On the free or even semi-free market companies have to
answer to their customers.Those that don’t, including the Big Boys, find
themselves in trouble.North writes:
Kodak's executives refused to develop digital cameras
because they feared that the new cameras would destroy their business. They
feared cannibalizing their own company. But as Steve Jobs famously said,
"If you don't cannibalize yourself, someone else will."
Kodak declared bankruptcy in 2012.
Then there’s the famous case of IBM. Personal
computers? They were toys, distractions for the little people.
Fancy calculators at best. The IBM PC sold well in the early eighties,
but the company balked at supporting newer chips.
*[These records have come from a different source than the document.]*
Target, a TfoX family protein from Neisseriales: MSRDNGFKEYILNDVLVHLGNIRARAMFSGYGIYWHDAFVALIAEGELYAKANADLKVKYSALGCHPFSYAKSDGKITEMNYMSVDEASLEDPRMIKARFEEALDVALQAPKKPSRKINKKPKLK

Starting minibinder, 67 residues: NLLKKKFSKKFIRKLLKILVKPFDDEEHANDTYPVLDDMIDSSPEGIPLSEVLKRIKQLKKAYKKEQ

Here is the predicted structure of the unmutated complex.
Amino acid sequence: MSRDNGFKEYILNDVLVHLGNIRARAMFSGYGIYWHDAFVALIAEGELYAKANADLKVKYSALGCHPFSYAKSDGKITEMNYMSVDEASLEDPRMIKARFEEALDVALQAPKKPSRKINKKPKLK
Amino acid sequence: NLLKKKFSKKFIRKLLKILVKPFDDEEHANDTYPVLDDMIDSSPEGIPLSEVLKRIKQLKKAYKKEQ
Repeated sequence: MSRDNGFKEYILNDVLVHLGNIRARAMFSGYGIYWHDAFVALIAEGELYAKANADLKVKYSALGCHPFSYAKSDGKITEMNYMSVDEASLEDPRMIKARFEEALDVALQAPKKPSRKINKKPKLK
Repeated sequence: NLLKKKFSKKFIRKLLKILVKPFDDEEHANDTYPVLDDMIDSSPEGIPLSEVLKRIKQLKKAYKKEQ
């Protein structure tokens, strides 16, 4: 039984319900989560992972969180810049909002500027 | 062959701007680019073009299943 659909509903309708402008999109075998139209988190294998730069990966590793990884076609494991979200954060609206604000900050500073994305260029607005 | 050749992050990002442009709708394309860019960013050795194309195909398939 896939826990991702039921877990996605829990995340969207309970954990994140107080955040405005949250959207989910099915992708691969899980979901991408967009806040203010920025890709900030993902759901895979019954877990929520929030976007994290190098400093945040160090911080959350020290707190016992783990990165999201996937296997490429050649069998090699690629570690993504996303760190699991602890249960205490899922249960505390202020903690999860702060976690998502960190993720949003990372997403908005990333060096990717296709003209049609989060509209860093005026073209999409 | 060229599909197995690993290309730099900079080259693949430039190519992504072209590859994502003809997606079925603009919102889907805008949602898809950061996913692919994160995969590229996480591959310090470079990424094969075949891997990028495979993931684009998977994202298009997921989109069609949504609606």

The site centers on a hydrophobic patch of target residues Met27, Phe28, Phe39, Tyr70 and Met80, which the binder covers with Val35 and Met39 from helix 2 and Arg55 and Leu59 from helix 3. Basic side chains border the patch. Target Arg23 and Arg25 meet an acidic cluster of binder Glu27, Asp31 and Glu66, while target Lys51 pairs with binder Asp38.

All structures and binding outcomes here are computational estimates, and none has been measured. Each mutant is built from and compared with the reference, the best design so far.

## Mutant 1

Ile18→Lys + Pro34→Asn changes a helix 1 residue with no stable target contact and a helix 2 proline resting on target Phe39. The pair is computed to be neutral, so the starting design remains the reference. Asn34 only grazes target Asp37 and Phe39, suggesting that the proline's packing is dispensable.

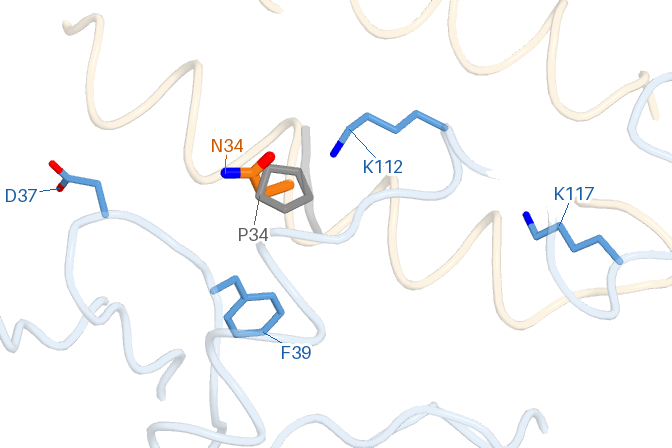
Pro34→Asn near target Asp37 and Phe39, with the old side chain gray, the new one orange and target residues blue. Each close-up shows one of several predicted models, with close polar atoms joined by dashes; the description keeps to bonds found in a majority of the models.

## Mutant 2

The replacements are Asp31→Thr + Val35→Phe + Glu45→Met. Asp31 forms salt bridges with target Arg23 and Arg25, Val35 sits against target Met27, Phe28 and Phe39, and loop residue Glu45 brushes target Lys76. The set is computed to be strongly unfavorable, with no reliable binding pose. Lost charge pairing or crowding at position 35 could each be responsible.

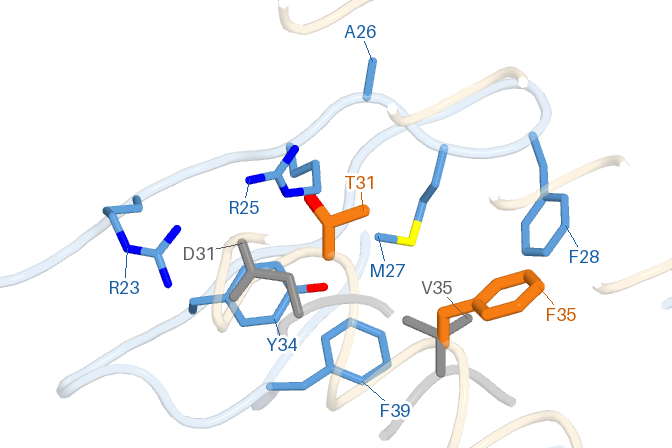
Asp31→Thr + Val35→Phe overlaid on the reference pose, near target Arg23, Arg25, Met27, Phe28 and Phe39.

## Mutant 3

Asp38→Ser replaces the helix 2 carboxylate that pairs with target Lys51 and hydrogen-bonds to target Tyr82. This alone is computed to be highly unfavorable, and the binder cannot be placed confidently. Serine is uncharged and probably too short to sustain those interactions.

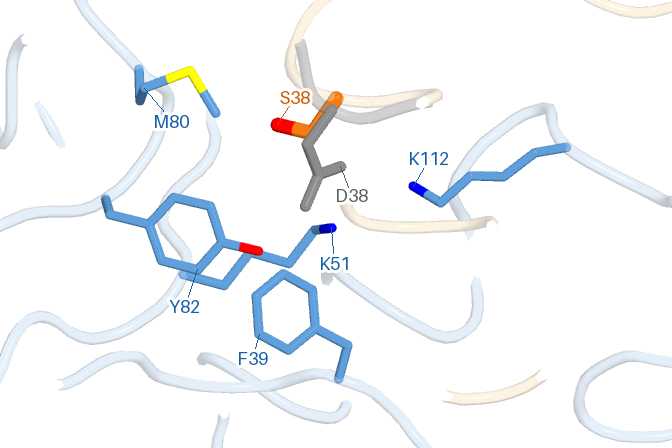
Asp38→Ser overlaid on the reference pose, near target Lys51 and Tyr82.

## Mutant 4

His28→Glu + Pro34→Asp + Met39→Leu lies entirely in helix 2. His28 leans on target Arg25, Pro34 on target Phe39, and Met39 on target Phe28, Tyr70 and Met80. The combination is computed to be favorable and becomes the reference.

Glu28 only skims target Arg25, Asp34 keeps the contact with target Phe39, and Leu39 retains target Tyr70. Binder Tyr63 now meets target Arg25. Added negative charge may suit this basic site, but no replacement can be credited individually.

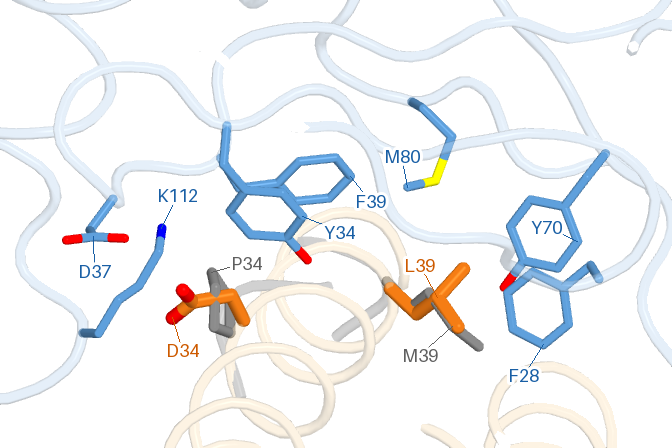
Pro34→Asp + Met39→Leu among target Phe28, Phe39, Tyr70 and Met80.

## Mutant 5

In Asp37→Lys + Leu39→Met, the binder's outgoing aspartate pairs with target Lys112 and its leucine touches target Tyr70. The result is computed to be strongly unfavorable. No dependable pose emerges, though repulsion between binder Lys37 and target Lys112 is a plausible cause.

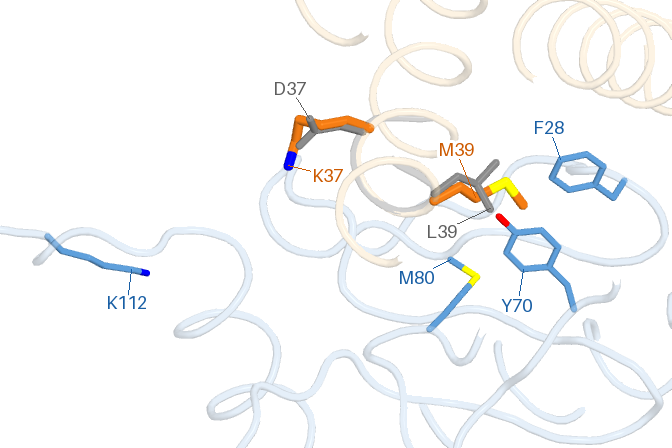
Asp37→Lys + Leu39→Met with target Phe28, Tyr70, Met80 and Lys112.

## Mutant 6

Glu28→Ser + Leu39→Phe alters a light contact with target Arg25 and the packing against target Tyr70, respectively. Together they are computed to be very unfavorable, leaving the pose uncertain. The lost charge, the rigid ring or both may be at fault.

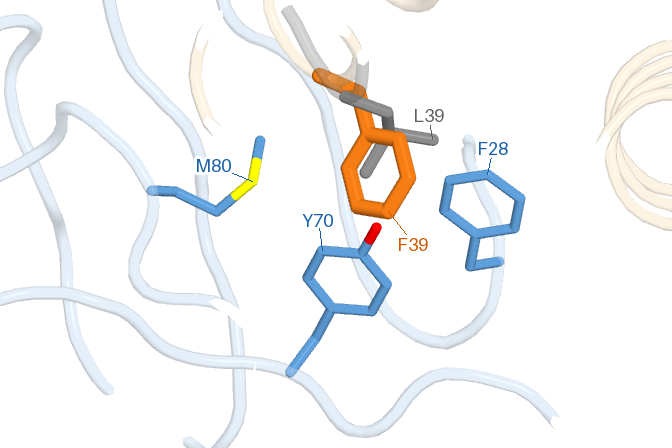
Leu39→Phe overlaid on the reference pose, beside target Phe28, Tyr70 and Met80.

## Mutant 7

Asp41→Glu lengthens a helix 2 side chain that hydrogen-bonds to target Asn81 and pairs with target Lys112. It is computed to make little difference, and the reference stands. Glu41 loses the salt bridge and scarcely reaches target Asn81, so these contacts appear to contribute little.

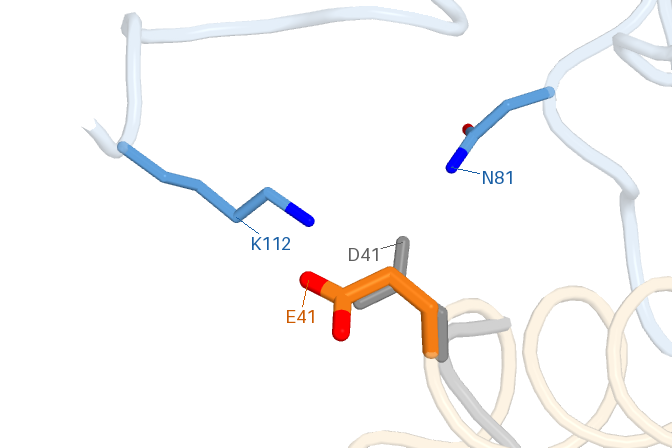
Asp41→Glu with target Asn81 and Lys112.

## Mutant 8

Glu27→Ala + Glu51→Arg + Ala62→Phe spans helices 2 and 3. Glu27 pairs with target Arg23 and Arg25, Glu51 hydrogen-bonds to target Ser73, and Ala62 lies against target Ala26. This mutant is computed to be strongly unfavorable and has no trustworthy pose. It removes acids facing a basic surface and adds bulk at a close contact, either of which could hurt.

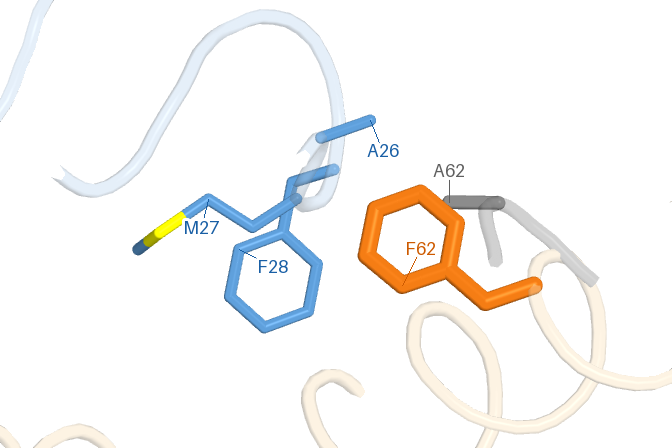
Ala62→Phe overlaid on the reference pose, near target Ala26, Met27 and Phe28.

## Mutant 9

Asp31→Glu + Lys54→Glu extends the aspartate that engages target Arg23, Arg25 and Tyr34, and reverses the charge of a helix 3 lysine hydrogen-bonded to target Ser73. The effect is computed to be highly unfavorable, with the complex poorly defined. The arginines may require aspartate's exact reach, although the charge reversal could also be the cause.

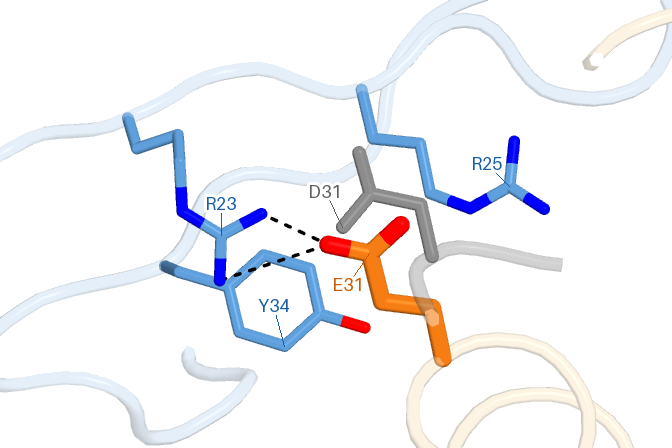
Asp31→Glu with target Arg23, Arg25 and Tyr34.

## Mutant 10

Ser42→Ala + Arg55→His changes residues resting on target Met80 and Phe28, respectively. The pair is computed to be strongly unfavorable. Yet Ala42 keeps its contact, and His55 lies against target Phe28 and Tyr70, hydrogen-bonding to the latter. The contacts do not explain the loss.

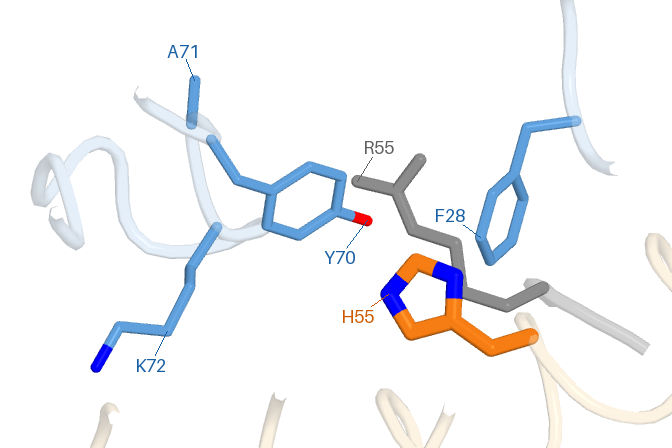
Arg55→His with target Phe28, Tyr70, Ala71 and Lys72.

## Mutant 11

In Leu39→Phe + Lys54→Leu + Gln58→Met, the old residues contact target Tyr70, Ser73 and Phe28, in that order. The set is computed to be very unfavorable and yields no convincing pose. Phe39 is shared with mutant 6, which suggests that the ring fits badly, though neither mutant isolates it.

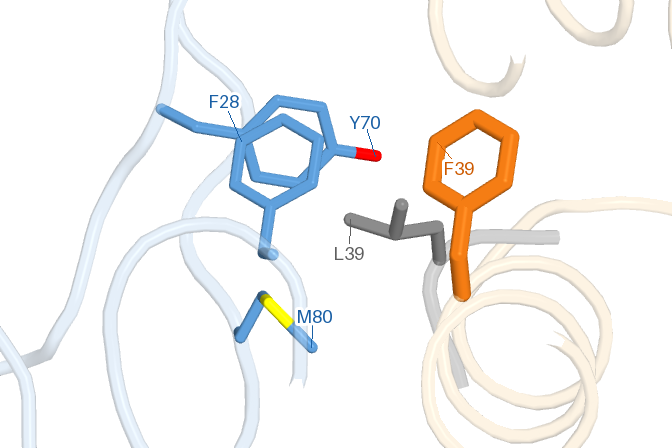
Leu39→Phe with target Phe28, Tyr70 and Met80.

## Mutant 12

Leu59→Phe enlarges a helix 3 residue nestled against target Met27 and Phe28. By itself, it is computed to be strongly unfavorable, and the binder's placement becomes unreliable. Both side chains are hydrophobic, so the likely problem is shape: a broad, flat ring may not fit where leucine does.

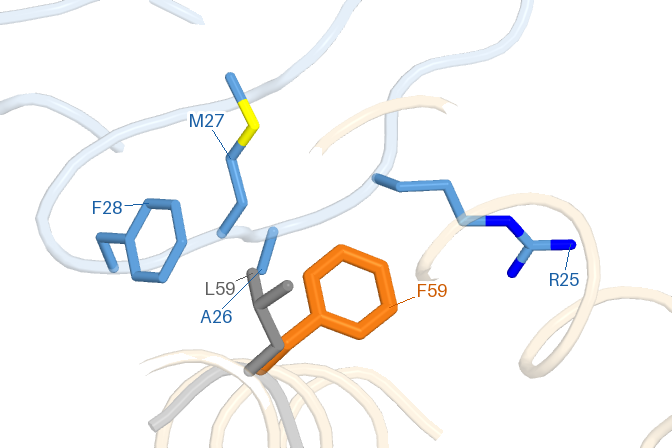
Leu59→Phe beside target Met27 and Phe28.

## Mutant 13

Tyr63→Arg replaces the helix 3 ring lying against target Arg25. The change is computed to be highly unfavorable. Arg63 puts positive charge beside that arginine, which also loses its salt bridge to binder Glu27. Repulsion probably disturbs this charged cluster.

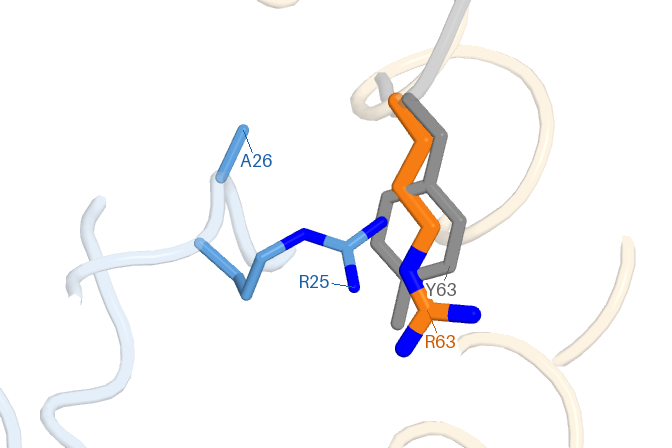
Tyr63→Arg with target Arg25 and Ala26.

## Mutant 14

Compaq didn’t, and
snatched the PC market lead from IBM. As North tells us, “IBM finally
sold its PC line to China in 2005: Lenovo.”
Governments, of course, work differently than
markets. They are not subject to market forces of profit and
loss. Government's revenue stream is theft. As government
bureaucracies manifest their incompetence and/or corruption, they become
eligible for new management and bigger budgets. Recall Katrina and
FEMA.
This is the heart of the matter. The market, we’re
told, is evil, powered by selfish impulses of survival and profit.
Never mind that under a system of property rights this creates an Invisible
Hand that promotes peace, prosperity and harmony. Government, we’re
forever reminded, is good, has only the best intentions as it forever makes
life worse, leaving us with perpetual wars, debt and divisiveness.
Election Day for presidents comes every four years.
“Elections” on the market are around-the-clock affairs. “The free
market is a genuine democracy that offers all the benefits supposedly found
in democratic political systems without their drawbacks,” says Matt
McCaffrey. I strongly recommend reading his article.
Go ahead and vote but choose your elections wisely.